(based on joint work with Roozbeh Hazrat, Alexei Stepanov and Zuhong Zhang)

In an abstract group, an element of the commutator subgroup is not necessarily a commutator. However, the famous Ore conjecture, recently completely settled by Ellers-Gordeev and by Liebeck-O'Brien-Shalev-Tiep, asserts that any element of a finite simple group is a single commutator.

On the other hand, from the work of van der Kallen, Dennis and Vaserstein it was known that nothing like that can possibly hold in general, for commutators in classical groups over rings. Actually, these groups do not even have bounded width with respect to commutators.

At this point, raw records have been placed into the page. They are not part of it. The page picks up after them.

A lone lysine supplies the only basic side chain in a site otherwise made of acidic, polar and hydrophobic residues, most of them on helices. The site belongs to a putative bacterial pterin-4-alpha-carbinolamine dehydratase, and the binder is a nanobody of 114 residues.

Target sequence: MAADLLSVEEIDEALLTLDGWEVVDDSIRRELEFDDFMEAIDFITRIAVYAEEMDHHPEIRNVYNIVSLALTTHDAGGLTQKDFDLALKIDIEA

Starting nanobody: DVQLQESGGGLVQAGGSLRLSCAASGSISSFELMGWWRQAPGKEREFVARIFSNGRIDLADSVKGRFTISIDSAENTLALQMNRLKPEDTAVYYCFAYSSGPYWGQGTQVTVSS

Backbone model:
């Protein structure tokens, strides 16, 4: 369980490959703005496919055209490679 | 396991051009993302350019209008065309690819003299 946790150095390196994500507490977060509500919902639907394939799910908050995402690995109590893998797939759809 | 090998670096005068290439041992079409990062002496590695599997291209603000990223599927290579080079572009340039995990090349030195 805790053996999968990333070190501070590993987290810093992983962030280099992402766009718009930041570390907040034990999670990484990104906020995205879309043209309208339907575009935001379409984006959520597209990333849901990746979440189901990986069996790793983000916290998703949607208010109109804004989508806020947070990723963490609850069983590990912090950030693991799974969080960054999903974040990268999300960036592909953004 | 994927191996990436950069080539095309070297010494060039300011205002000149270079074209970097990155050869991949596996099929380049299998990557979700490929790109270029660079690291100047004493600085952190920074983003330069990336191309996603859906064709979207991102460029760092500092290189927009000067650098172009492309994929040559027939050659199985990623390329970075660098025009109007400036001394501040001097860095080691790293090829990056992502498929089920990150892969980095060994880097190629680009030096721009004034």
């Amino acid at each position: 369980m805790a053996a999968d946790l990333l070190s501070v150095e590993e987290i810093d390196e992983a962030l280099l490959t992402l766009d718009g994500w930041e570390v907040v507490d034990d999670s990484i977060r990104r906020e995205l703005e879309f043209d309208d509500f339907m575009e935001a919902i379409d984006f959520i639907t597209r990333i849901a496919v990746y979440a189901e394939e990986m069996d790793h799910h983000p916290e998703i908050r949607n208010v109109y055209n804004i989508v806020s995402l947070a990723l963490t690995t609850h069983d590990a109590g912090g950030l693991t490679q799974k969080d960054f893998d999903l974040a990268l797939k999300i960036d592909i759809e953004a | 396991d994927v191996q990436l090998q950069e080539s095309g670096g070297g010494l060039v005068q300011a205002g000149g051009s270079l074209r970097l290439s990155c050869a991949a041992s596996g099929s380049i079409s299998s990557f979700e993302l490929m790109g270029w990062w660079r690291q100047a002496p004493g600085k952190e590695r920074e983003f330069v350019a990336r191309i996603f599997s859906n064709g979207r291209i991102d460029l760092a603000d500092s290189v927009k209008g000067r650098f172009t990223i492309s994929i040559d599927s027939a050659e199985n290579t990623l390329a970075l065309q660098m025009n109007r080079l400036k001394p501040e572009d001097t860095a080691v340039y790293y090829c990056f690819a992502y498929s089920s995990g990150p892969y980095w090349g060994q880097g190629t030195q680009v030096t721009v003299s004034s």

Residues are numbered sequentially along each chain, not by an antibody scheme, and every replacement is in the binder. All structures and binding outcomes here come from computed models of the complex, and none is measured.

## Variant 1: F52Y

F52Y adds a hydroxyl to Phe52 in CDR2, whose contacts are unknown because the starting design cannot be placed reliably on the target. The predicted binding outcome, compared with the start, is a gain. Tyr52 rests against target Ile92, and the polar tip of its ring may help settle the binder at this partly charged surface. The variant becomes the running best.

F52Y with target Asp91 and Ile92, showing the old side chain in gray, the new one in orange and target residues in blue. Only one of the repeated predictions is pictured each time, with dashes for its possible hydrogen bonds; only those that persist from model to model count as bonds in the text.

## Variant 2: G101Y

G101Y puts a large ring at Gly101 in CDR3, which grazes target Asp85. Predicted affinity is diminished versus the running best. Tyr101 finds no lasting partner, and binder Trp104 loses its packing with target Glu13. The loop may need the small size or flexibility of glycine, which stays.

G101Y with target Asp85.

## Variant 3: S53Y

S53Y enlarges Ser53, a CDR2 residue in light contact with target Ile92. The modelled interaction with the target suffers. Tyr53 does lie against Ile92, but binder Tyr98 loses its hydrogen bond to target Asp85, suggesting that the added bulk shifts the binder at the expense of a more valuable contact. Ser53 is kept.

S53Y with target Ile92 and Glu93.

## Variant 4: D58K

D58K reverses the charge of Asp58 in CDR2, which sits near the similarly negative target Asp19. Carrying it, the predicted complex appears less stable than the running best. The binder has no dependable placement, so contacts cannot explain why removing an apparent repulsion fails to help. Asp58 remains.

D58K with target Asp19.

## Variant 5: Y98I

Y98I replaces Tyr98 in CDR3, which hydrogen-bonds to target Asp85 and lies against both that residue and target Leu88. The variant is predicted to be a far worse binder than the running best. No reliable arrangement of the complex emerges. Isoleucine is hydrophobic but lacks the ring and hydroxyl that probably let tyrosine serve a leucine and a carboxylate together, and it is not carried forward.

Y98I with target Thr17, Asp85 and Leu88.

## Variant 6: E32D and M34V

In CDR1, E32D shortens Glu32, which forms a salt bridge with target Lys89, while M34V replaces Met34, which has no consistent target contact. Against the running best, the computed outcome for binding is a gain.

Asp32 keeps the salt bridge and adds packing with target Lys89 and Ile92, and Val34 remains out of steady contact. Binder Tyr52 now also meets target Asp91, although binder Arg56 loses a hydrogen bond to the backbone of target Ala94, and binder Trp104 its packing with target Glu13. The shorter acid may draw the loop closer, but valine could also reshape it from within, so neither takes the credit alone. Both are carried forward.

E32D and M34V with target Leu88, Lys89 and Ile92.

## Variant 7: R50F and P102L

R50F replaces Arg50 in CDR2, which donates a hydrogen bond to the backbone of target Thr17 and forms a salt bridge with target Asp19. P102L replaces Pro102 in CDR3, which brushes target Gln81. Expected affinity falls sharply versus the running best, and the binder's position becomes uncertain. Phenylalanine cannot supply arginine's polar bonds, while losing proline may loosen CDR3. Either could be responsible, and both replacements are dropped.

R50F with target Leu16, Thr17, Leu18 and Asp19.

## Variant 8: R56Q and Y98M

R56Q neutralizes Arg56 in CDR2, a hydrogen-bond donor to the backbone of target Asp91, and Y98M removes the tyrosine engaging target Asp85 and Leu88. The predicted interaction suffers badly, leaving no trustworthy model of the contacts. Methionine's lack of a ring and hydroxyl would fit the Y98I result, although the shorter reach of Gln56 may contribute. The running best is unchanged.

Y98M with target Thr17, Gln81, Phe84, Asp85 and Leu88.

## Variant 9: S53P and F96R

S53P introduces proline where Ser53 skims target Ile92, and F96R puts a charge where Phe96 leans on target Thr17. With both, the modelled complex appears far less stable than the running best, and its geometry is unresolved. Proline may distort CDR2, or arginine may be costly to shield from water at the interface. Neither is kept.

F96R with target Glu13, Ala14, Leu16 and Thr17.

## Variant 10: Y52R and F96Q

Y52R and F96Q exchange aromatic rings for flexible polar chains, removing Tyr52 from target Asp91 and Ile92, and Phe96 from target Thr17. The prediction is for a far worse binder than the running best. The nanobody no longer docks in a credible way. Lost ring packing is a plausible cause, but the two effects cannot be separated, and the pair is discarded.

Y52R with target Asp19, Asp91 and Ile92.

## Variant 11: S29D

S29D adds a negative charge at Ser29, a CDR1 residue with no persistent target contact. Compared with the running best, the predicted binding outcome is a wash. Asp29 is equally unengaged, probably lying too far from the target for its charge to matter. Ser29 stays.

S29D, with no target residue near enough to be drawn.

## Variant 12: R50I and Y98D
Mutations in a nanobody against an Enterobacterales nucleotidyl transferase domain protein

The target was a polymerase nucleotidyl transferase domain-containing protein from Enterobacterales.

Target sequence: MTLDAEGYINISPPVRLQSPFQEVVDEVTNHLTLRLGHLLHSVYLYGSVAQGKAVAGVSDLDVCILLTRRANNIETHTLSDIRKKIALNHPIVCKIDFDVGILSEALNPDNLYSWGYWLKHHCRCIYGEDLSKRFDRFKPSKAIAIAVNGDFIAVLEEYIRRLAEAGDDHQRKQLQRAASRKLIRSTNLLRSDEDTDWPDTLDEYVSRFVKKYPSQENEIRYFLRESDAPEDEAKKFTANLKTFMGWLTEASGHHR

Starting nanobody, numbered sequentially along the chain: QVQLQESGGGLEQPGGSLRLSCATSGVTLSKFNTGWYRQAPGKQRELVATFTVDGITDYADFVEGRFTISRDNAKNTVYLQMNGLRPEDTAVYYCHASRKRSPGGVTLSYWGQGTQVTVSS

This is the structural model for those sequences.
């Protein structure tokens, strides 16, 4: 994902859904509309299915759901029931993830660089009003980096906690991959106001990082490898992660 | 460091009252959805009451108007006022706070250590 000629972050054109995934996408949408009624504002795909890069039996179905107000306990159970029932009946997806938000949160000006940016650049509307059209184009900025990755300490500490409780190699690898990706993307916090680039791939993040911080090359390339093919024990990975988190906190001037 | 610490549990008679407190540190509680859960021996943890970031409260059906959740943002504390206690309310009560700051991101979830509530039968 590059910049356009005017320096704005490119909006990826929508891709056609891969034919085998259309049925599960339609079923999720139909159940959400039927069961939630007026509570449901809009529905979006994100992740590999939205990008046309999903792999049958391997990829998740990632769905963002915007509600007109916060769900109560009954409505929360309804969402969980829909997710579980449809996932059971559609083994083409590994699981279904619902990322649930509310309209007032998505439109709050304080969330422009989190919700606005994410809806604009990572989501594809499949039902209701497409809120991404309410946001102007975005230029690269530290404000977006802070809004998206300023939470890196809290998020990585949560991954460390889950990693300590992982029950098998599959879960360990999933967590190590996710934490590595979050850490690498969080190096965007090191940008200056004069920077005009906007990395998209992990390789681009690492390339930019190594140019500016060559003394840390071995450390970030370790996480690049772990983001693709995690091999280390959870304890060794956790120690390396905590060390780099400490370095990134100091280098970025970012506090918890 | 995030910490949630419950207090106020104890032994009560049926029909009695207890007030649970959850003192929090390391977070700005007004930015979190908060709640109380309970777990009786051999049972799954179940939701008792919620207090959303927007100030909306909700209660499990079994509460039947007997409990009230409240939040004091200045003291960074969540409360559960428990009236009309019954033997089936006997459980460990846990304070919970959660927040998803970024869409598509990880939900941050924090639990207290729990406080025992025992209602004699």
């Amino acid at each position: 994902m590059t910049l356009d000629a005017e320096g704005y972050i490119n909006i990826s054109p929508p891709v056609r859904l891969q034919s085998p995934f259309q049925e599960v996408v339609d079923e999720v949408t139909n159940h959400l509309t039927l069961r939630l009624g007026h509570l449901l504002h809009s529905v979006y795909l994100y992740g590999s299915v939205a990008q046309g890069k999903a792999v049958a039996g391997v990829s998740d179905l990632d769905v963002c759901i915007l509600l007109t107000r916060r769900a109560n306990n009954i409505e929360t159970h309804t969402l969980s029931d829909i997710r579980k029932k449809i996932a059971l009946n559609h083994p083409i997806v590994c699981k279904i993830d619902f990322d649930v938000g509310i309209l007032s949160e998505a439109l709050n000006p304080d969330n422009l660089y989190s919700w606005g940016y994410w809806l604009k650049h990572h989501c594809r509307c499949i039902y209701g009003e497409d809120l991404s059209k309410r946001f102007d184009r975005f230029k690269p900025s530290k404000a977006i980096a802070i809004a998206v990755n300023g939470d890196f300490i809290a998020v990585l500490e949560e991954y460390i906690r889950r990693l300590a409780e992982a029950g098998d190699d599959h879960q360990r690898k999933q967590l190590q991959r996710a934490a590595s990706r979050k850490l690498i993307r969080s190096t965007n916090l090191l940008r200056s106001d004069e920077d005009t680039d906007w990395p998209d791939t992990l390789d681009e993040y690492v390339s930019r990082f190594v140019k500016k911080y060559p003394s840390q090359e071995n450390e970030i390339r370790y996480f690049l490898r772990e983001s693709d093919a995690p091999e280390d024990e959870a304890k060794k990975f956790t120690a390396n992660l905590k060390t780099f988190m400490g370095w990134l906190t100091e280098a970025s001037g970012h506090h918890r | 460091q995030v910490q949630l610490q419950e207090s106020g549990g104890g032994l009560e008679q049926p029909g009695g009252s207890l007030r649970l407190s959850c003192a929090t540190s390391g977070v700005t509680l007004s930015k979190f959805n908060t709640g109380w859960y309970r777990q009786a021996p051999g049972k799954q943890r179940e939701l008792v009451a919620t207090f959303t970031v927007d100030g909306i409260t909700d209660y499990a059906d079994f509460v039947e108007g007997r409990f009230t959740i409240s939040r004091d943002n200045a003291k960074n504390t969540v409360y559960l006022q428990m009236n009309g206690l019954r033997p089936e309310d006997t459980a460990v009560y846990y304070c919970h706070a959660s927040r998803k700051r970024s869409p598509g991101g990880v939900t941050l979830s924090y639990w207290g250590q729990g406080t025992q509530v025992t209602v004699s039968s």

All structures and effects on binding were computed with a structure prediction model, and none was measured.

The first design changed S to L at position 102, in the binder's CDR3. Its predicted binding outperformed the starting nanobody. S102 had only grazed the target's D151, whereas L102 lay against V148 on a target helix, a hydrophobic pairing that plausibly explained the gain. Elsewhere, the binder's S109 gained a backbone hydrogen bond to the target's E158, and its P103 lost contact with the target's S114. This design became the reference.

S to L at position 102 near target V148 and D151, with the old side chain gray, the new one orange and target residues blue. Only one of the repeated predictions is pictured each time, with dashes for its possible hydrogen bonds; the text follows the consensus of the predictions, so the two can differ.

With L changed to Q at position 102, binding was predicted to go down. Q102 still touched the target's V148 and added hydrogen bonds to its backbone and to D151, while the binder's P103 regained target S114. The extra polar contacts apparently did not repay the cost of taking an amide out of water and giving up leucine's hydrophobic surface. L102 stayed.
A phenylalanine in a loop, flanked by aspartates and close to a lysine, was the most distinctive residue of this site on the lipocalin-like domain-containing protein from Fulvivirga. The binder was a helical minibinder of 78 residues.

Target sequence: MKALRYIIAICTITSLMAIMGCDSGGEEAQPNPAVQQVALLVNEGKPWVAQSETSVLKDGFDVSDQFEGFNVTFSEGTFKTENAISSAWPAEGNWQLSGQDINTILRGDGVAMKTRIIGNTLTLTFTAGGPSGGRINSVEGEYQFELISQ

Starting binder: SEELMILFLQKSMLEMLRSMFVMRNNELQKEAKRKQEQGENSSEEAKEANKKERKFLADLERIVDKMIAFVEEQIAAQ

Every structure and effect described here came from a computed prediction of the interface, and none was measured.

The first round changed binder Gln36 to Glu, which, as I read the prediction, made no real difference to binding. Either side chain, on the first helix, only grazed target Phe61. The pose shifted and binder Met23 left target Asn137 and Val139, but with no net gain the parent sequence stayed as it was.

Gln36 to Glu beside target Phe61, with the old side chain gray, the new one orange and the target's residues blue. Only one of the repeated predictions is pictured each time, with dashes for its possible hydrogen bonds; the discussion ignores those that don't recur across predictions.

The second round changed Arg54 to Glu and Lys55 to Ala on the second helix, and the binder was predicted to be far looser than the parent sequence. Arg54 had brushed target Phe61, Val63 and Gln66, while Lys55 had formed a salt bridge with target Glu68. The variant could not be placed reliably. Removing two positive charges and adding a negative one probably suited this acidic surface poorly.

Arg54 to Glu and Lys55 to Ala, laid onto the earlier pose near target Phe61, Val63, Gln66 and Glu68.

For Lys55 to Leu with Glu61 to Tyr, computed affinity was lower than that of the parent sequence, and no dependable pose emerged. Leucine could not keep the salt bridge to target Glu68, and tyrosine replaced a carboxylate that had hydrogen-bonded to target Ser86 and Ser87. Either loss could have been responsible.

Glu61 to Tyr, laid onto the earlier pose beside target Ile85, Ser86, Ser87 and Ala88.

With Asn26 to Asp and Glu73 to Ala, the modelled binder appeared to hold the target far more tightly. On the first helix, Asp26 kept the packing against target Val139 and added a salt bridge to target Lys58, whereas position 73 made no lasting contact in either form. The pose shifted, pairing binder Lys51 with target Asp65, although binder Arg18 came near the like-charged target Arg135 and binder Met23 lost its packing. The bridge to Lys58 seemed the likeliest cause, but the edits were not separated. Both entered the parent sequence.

In the present talk, we report the amazing recent results which assert that exactly the opposite holds: over any commutative ring commutators have bounded width with respect to elementary generators, which in the case of SL_n are the usual elementary transformations of the undergraduate linear algebra course.

Technically, these results are based on a further development of localisation methods proposed in the groundbreaking work by Quillen and Suslin to solve Serre's conjecture, their expantion and refinement proposed by Bak, localisation-completion, further enhancements implemented by the authors (R.H., N.V, and Z.Zh.), and the terrific recent method of universal localisation, devised by one of us (A.S.)

Apart from the above results on bounded width of commutators, and their relative versions, these new methods have a whole range of further applications, nilpotency of K_1, multiple commutator formulae and the like, which enhance and generalise many important results of classical algebraic K-theory.

In fact, our results are already new for the group SL_n, and time permitting I would like to mention further related width problems (unipotent factorisations, powers, etc.) and connections with geometry, arithmetics, asymptotic group theory, etc.